|
Больше месяца я провел связанный, с кляпом во рту, под замком, в каморке в компании двенадцати ржавых лопат и вил, думая, что вот-вот погибну страшной, мучительной смертью. Уповать я мог только на мастера, и снова и снова принимался мечтать, как он врывается в дом вместе с отрядом полицейских, как стреляет в Склиза и Фрица и те падают, нашпигованные свинцом, и как увозит меня обратно, «в землю живущих». Однако неделя шла за неделей, а мое положение не менялось. Немного погодя оно, правда, переменилось, только не к лучшему, а, наоборот, к худшему. С тех пор как пошли письма и — как я тогда же заметил — уверенности у Склиза убавилось, настроение у него поползло вниз. Игра становилась серьезной. Первый всплеск восторгов миновал, и мало-помалу паясничанье сменялось привычными вспышками злобы. Склиз начал раздражаться на Фрица, бранился на однообразную стряпню, несколько раз запустил тарелкой о стену. Это были первые признаки, и следующие не заставили себя ждать: один раз он столкнул меня со стула, в другой — высмеял Фрица за то, что он толстый, в третий — затянул мне потуже узлы. Ясно было, что Склиз нервничает, однако я не понимал почему. Разговоры они вели без меня, своих писем мне не показывали, газет со статьями о похищении я и в глаза не видел, а по обрывкам приглушенных фраз, которые долетали в каморку, составить себе хоть мало-мальски связную картину было невозможно. Наверняка я знал только одно: Склиз снова становится Склизом. Я не мог ошибиться, но это означало, что еще немного, и он вовсе станет самим собой, а тогда вся моя предыдущая здешняя жизнь покажется отдыхом, приятной увеселительной прогулкой на какие-нибудь Антильские острова на шикарной, черт возьми, яхте.

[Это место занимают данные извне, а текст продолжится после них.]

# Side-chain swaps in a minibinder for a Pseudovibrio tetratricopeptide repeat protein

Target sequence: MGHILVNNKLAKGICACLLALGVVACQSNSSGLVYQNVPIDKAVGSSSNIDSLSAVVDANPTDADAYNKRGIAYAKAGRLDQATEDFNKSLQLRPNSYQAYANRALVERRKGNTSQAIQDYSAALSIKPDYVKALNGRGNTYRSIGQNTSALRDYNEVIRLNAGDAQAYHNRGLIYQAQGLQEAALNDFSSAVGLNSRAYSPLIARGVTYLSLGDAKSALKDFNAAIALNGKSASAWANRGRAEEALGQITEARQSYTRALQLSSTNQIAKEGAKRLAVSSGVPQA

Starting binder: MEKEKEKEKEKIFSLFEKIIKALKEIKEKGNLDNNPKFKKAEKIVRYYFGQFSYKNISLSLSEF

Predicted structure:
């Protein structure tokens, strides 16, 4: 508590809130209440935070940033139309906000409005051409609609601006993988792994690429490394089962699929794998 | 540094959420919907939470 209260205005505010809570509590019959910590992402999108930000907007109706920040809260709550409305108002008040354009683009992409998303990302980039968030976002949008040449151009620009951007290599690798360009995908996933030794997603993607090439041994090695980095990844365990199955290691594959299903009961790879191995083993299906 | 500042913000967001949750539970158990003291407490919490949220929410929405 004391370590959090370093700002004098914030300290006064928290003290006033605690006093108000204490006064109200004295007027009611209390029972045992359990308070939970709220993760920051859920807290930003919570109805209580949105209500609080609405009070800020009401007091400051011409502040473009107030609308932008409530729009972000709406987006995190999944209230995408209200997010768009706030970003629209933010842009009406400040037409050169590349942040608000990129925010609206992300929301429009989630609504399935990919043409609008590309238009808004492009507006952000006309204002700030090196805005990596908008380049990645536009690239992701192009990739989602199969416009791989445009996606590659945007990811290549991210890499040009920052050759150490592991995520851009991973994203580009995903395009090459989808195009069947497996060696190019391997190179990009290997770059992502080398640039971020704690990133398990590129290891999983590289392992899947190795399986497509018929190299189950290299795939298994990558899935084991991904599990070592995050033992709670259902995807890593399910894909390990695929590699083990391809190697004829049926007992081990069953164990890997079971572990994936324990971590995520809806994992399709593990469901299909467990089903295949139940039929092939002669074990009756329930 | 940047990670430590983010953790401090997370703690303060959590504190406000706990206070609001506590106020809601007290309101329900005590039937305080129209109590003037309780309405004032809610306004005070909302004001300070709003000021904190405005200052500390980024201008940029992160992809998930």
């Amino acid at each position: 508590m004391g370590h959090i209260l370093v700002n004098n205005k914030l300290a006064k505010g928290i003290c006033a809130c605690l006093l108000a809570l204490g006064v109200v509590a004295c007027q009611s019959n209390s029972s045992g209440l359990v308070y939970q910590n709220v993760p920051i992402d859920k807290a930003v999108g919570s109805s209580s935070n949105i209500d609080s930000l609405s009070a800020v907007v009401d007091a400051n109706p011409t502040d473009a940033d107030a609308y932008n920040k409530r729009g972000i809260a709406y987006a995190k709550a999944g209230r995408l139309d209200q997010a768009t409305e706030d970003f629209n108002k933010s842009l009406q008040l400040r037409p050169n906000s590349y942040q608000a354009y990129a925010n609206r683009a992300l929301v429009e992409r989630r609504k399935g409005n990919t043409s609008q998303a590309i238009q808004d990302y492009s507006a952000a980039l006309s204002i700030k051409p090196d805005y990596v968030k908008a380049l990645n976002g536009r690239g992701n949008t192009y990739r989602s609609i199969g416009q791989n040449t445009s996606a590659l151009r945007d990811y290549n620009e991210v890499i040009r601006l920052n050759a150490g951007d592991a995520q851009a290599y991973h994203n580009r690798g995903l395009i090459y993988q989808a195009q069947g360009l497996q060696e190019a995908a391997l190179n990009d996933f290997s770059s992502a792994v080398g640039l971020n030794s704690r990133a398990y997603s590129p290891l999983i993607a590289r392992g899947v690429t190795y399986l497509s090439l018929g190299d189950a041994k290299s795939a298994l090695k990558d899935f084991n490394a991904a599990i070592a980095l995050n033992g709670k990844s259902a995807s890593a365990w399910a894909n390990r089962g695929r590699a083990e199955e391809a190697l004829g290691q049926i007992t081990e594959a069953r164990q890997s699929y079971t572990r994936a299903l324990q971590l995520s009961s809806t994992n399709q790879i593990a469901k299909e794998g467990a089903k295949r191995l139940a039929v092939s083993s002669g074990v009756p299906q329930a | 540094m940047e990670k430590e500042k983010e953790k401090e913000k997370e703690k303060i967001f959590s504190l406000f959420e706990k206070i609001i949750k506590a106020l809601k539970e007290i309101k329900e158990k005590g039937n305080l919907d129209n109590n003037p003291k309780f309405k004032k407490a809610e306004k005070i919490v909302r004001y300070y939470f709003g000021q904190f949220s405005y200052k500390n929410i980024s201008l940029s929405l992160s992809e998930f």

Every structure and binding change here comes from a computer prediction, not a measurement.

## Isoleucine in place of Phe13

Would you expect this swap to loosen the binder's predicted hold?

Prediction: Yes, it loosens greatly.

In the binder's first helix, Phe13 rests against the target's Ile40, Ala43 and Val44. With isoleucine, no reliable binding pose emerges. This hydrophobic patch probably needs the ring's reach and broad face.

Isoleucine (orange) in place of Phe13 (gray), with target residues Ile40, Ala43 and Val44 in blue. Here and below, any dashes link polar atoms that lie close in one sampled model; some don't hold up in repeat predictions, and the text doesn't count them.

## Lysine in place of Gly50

В начале июня из-за его нервозности ситуация накалилась почти до взрыва. Даже Фриц, безответный, невозмутимый Фриц, начал проявлять симптомы усталости и раздражения, и я по глазам его видел, что он вот-вот наконец обидится, и тогда Склизу, который не скупился на подначки, придется держать ответ. Я горячо об этом молился — чтобы у них вышла свара, а пока суд да дело, с немалым удовольствием наблюдал, как Склиз шпыняет напарника, как тот, огрызнувшись, угрюмо забивается в угол и как все чаще беседы их переходят в мелкие ссоры. Только эти ссоры и скрашивали мне жизнь — столько в воздухе висело для меня угрозы, что когда обо мне забывали, пусть на пять или десять минут, уже это было подарком судьбы, невообразимым блаженством.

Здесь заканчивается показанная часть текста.